=== Supplied material ===

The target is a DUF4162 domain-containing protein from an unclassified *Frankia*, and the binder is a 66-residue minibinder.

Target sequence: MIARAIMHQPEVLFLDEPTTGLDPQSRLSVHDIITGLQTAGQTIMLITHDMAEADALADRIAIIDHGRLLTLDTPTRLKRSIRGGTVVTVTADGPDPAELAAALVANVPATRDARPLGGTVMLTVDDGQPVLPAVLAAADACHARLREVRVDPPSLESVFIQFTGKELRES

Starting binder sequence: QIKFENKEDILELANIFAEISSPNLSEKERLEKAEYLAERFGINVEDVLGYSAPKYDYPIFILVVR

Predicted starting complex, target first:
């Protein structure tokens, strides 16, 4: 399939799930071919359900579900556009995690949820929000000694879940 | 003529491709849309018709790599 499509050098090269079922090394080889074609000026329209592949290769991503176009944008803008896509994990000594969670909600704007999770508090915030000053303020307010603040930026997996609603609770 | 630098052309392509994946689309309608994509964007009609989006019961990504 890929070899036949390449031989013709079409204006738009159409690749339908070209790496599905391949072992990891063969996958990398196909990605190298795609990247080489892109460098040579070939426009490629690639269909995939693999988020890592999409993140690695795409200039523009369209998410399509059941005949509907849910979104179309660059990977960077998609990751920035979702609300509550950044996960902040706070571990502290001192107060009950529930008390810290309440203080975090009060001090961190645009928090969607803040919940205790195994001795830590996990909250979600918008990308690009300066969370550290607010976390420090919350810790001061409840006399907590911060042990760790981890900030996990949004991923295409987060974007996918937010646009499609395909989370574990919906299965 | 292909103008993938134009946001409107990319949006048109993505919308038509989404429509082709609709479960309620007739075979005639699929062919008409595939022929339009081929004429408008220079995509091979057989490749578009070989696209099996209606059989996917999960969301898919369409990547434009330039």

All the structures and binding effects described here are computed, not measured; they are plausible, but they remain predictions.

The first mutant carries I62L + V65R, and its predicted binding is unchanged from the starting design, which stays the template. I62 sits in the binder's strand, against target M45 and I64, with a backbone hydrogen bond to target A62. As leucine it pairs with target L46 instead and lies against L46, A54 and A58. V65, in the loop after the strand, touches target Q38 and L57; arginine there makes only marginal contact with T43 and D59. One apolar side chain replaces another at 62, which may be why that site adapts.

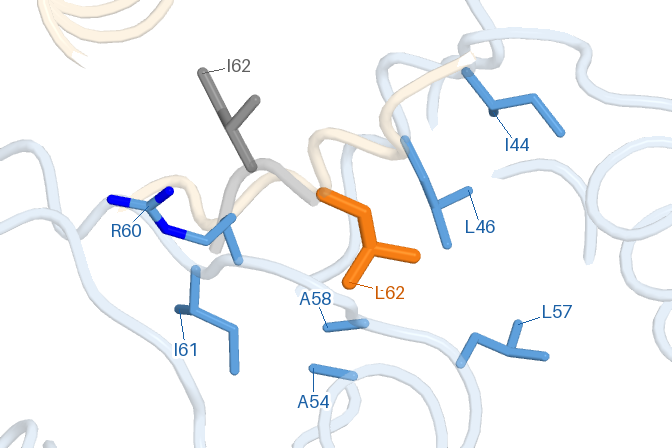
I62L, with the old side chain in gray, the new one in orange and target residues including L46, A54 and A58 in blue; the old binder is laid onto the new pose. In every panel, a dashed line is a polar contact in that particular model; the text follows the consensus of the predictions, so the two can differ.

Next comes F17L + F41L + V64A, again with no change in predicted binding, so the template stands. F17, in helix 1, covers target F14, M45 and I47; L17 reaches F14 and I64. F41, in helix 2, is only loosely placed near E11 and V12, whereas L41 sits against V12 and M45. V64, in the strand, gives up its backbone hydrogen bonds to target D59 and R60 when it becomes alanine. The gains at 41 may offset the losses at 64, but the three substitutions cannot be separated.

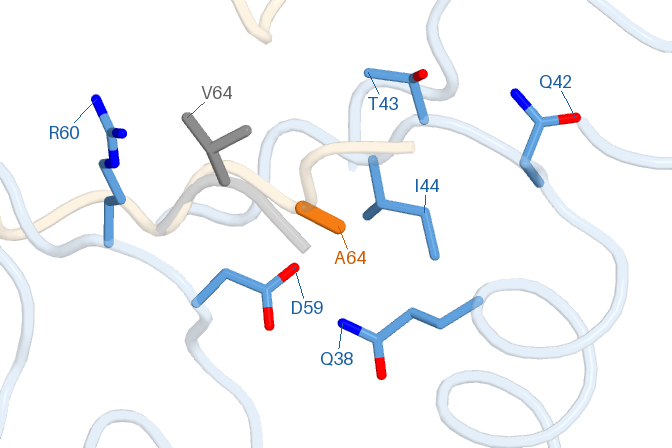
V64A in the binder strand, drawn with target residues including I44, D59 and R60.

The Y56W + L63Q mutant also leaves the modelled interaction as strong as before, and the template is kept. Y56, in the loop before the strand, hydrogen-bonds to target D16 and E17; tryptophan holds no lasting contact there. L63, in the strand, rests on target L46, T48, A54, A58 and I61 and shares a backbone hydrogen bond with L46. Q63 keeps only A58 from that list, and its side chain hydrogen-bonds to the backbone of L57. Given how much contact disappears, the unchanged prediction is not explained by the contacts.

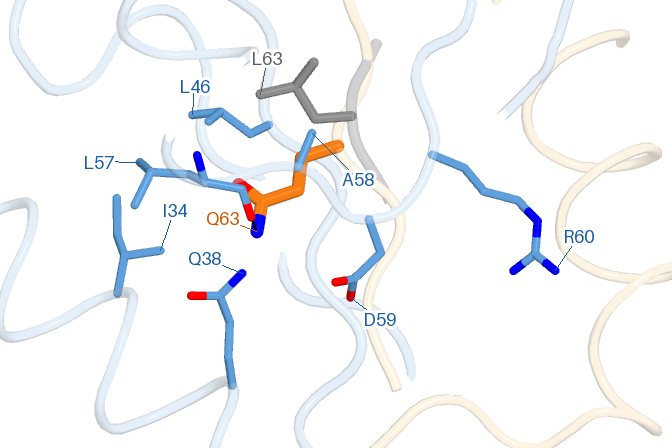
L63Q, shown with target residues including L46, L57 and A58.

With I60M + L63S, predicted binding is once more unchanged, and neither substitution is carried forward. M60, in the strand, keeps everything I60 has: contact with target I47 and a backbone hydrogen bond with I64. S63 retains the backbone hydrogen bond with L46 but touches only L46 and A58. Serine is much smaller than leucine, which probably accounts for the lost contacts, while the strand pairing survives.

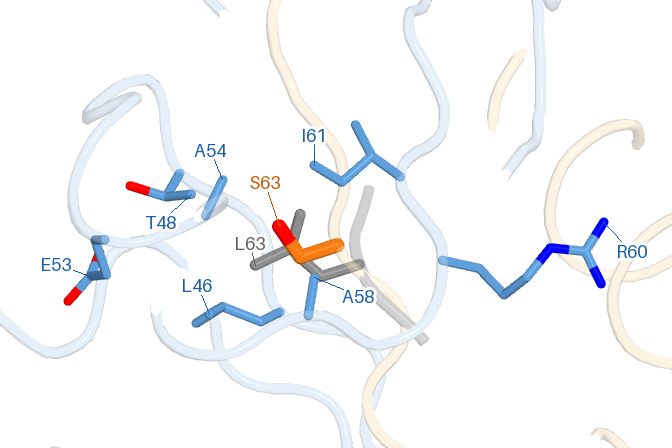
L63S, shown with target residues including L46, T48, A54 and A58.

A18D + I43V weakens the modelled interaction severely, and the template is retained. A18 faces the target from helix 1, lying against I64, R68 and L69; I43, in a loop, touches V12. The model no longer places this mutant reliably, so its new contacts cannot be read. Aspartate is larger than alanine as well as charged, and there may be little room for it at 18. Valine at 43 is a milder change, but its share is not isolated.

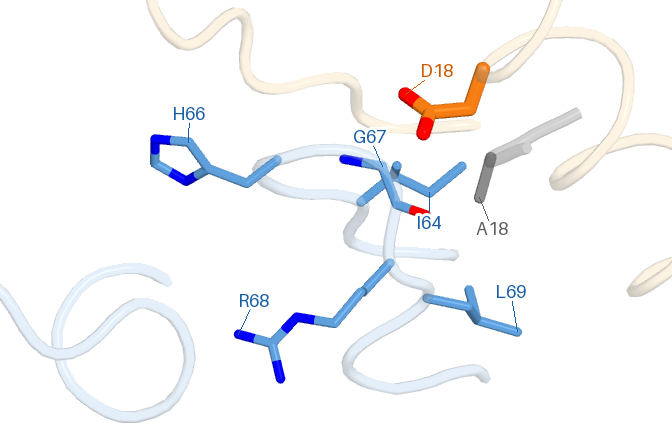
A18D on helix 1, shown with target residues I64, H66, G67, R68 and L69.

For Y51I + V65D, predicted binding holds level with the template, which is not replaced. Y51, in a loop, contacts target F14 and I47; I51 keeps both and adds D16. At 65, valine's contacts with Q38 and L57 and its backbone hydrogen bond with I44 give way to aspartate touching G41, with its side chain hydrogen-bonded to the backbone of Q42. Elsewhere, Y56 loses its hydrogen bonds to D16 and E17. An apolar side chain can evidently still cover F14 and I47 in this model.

===

All lines that hold the word "including" should be copied from the data.

* _Reply_:
I62L, with the old side chain in gray, the new one in orange and target residues including L46, A54 and A58 in blue; the old binder is laid onto the new pose. In every panel, a dashed line is a polar contact in that particular model; the text follows the consensus of the predictions, so the two can differ.
V64A in the binder strand, drawn with target residues including I44, D59 and R60.
L63Q, shown with target residues including L46, L57 and A58.
L63S, shown with target residues including L46, T48, A54 and A58.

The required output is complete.